Imagine, for example, a metric to predict sepsis that requires a twelve part scoring system, multiple regression, and the computing power of IBM’s Watson. This may not be a useful day to day metric for quality or outcome. Metrics that complicate operations and create excessive difficulty should be avoided. When you see that type of metric coming, jump out of the way of the train.
#4 Metrics that cause employees to ‘make their numbers’.
This is similar to problem metric number two. When staff can’t feel the metrics that we describe, or see how they affect patient care, it can be very hard to mentally link what we do every day to our quality levels. That can lead to situations where employees are acting just to ‘make their numbers’. That type of focus is difficult and makes metrics less useful.
It’s important to have metrics that we perceive as having a tangible relationship to patients and their outcomes. We are so busy in healthcare that often if staff can fudge a metric, complete a form just to say it’s done, or in some other way ‘make numbers’, well, we often see that’s what happens. (That effect may not just be confined to healthcare of course!) It can be very challenging to create a metric that very clearly indicates what we have to do (and should be doing) rather than one that is sort of an abstract number we ‘have to hit’.

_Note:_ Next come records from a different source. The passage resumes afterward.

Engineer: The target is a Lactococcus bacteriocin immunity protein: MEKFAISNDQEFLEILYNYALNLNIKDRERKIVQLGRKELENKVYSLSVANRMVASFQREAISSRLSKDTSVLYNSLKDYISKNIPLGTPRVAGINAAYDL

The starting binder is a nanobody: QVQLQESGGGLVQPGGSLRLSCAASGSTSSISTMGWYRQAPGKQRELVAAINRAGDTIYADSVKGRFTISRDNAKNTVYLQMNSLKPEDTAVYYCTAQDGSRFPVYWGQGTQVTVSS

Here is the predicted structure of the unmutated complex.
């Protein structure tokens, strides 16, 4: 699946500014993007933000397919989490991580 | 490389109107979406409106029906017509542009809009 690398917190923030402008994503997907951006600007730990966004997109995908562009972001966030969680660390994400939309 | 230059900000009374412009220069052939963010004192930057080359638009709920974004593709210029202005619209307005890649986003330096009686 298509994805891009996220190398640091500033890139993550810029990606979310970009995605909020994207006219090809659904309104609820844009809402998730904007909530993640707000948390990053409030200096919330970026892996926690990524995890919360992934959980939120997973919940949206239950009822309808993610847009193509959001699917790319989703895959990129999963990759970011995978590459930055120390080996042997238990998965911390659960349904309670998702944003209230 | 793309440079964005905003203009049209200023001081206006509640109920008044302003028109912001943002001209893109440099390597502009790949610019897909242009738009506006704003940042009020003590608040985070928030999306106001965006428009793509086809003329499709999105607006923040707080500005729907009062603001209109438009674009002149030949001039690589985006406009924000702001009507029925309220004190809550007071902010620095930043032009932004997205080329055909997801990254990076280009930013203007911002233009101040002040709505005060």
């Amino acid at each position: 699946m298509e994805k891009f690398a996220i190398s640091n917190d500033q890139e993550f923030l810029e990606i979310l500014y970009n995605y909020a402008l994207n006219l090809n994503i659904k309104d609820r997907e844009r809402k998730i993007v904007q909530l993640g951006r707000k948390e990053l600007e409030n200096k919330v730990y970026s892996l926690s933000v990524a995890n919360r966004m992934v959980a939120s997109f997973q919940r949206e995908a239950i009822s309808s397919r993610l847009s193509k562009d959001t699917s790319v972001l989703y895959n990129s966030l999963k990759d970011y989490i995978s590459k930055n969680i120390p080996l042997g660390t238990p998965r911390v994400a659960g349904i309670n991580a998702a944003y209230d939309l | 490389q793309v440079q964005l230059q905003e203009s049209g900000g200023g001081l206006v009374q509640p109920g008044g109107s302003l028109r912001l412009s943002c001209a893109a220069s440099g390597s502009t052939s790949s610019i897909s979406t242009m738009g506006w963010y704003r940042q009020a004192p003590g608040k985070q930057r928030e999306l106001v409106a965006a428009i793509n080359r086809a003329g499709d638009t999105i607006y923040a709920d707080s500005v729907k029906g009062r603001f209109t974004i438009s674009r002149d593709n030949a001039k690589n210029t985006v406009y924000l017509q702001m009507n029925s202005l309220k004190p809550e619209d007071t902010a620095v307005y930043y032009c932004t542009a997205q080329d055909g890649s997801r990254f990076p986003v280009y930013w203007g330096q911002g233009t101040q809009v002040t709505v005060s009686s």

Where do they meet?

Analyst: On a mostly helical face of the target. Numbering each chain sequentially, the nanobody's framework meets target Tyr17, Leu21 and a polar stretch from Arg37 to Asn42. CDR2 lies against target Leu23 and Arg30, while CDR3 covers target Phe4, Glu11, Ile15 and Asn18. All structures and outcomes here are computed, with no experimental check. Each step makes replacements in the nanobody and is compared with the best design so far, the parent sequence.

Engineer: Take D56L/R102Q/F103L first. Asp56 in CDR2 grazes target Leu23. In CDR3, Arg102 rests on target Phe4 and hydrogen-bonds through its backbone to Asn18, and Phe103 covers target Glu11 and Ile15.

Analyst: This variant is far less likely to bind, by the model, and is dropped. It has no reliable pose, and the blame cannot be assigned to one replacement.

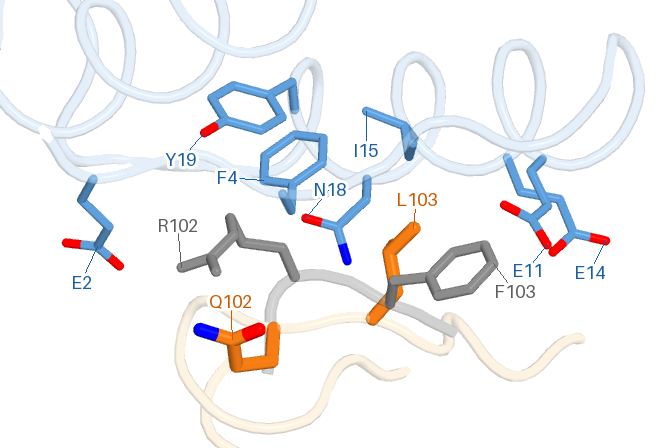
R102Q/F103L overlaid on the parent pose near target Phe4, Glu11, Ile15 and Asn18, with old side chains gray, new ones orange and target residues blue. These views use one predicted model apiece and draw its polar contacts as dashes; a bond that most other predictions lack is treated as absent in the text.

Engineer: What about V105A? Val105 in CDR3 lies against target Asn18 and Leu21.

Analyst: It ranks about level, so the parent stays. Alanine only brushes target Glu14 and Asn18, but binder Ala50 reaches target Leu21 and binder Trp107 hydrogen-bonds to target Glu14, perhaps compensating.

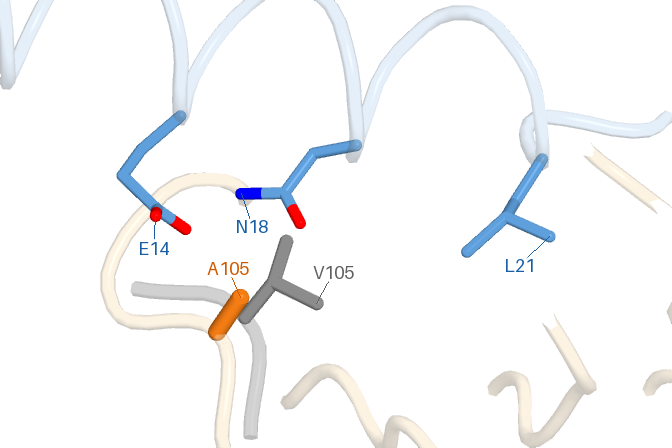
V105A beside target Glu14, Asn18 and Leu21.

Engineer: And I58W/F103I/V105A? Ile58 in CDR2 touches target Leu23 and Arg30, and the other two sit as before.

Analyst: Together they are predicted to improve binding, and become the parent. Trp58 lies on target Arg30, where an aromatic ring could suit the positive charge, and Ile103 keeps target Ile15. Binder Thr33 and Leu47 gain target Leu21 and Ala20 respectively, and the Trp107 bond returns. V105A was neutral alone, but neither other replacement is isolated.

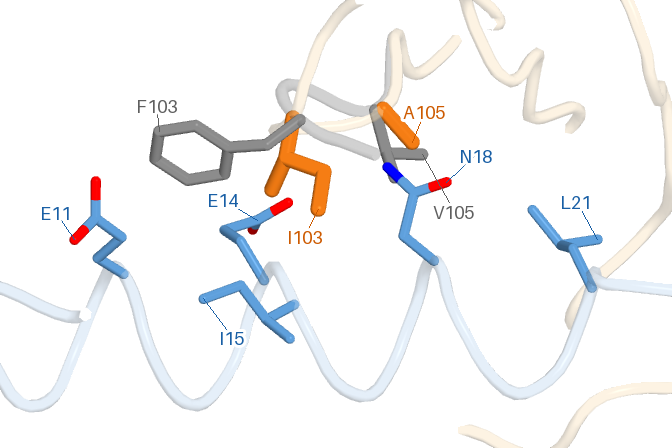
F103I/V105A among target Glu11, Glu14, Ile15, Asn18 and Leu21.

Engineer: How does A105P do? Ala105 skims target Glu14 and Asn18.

Take Aways, Or How To Avoid Being Hit By The Train Of Bad Metrics
In conclusion, there are at least four types of bad metrics and very clear ways to avoid them. Take a moment to try to see these trains coming from as far away in the distance as possible so that you can quickly get off the tracks unscathed.
We need metrics that we can feel and that tell a story of our patient care. We need ones that, whether government mandated or not, seem to relate to what we do everyday. We need ones that are easily gathered and tell the story of our performance clearly to both us as practitioners and staff who review us. Sometimes, we are mandated to collect certain end points yet, over time, I have come to find that when we do a good job with metrics that have meaning, we often have less defects and see better outcomes in all the metrics…whether we are mandated to collect a particular metric or not.
As part of your next quality project and how you participate in the healthcare system, take a minute to focus on whether the metrics you’re using are useful and, if not, how you can make them better. Be the first to sound the alarm if you see the train of bad metrics on the track to derail meaningful improvement for our patients.